- _Problem description_: Would you copy only the lines below, beginning with the one that contains "A to I at H:101, overlaid" and running through the last entry line?

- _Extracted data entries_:
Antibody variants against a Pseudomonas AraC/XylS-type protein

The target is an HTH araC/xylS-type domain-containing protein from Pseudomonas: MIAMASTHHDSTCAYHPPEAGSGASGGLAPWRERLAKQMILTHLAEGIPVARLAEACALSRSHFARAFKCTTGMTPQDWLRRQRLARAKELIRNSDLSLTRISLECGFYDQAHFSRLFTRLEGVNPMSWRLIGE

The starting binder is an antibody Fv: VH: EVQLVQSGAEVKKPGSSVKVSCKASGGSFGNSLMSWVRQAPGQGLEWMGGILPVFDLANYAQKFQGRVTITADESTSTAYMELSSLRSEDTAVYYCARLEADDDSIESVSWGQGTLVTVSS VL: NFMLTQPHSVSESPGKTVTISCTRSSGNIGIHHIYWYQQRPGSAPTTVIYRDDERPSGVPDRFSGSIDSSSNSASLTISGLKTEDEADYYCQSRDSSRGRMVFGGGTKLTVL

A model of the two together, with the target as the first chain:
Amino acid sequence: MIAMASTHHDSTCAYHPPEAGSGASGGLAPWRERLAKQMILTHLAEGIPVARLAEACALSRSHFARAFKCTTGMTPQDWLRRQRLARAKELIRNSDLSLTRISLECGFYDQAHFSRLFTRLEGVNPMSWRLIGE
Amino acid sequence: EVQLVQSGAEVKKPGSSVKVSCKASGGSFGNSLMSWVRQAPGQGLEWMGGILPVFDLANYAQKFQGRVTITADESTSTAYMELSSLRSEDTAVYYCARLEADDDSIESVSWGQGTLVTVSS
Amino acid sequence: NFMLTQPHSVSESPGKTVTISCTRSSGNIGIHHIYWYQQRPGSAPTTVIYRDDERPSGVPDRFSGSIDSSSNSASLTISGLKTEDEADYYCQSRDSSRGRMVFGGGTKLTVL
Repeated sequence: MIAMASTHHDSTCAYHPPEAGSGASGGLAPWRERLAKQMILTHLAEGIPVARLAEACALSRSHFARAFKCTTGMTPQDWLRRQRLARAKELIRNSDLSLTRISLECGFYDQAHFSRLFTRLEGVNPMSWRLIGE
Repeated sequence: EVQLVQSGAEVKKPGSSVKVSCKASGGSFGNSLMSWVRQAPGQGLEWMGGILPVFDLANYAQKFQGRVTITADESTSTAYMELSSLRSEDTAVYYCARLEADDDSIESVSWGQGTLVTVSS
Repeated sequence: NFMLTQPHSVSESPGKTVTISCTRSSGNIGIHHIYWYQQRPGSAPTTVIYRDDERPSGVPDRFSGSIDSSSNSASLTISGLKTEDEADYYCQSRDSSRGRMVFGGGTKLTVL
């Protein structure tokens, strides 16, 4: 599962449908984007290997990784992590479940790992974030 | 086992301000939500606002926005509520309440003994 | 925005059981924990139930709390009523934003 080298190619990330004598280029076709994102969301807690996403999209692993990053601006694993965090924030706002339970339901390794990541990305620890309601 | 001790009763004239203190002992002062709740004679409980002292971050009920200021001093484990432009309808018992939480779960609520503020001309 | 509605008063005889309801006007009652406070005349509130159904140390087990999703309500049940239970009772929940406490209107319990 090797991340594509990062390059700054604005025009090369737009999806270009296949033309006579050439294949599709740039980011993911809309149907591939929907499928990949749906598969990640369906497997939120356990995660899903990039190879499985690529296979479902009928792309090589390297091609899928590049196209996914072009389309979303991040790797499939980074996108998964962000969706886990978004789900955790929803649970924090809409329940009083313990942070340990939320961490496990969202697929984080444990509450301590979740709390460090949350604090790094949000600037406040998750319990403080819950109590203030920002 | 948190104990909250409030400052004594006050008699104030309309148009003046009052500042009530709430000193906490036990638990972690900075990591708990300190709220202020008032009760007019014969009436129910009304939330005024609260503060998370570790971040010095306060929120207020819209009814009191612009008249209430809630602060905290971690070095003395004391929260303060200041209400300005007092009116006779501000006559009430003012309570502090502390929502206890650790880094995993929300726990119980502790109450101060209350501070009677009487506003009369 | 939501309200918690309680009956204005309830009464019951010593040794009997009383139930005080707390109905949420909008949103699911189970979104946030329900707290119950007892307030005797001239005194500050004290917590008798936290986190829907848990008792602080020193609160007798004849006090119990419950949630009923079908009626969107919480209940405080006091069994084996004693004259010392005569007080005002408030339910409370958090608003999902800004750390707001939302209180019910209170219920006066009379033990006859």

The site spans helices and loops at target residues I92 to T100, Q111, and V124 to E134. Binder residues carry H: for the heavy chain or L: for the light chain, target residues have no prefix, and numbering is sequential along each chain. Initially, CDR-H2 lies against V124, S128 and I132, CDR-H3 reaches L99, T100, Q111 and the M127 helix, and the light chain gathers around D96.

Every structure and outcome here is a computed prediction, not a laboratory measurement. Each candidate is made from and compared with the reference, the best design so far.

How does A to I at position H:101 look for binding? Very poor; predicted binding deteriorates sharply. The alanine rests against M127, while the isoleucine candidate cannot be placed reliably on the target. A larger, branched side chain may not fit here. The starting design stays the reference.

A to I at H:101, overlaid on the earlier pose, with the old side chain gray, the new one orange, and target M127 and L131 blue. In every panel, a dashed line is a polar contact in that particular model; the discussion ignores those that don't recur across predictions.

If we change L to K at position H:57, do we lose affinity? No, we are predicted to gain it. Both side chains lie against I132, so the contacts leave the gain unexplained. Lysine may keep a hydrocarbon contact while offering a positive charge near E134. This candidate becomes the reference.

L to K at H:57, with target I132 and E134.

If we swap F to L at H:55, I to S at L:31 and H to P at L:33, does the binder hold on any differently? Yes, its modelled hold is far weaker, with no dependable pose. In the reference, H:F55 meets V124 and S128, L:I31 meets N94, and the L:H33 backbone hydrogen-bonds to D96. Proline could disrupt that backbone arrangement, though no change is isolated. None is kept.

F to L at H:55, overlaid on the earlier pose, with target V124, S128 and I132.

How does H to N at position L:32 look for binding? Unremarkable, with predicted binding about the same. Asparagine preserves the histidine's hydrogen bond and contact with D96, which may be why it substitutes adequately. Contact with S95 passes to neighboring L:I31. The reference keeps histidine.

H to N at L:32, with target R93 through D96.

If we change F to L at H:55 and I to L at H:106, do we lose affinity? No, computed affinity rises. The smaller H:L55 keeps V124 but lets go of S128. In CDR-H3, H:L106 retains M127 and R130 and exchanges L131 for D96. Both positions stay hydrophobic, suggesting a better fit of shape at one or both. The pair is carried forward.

- _Reply_:
A to I at H:101, overlaid on the earlier pose, with the old side chain gray, the new one orange, and target M127 and L131 blue. In every panel, a dashed line is a polar contact in that particular model; the discussion ignores those that don't recur across predictions.

If we change L to K at position H:57, do we lose affinity? No, we are predicted to gain it. Both side chains lie against I132, so the contacts leave the gain unexplained. Lysine may keep a hydrocarbon contact while offering a positive charge near E134. This candidate becomes the reference.

L to K at H:57, with target I132 and E134.

If we swap F to L at H:55, I to S at L:31 and H to P at L:33, does the binder hold on any differently? Yes, its modelled hold is far weaker, with no dependable pose. In the reference, H:F55 meets V124 and S128, L:I31 meets N94, and the L:H33 backbone hydrogen-bonds to D96. Proline could disrupt that backbone arrangement, though no change is isolated. None is kept.

F to L at H:55, overlaid on the earlier pose, with target V124, S128 and I132.

How does H to N at position L:32 look for binding? Unremarkable, with predicted binding about the same. Asparagine preserves the histidine's hydrogen bond and contact with D96, which may be why it substitutes adequately. Contact with S95 passes to neighboring L:I31. The reference keeps histidine.

H to N at L:32, with target R93 through D96.

If we change F to L at H:55 and I to L at H:106, do we lose affinity? No, computed affinity rises. The smaller H:L55 keeps V124 but lets go of S128. In CDR-H3, H:L106 retains M127 and R130 and exchanges L131 for D96. Both positions stay hydrophobic, suggesting a better fit of shape at one or both. The pair is carried forward.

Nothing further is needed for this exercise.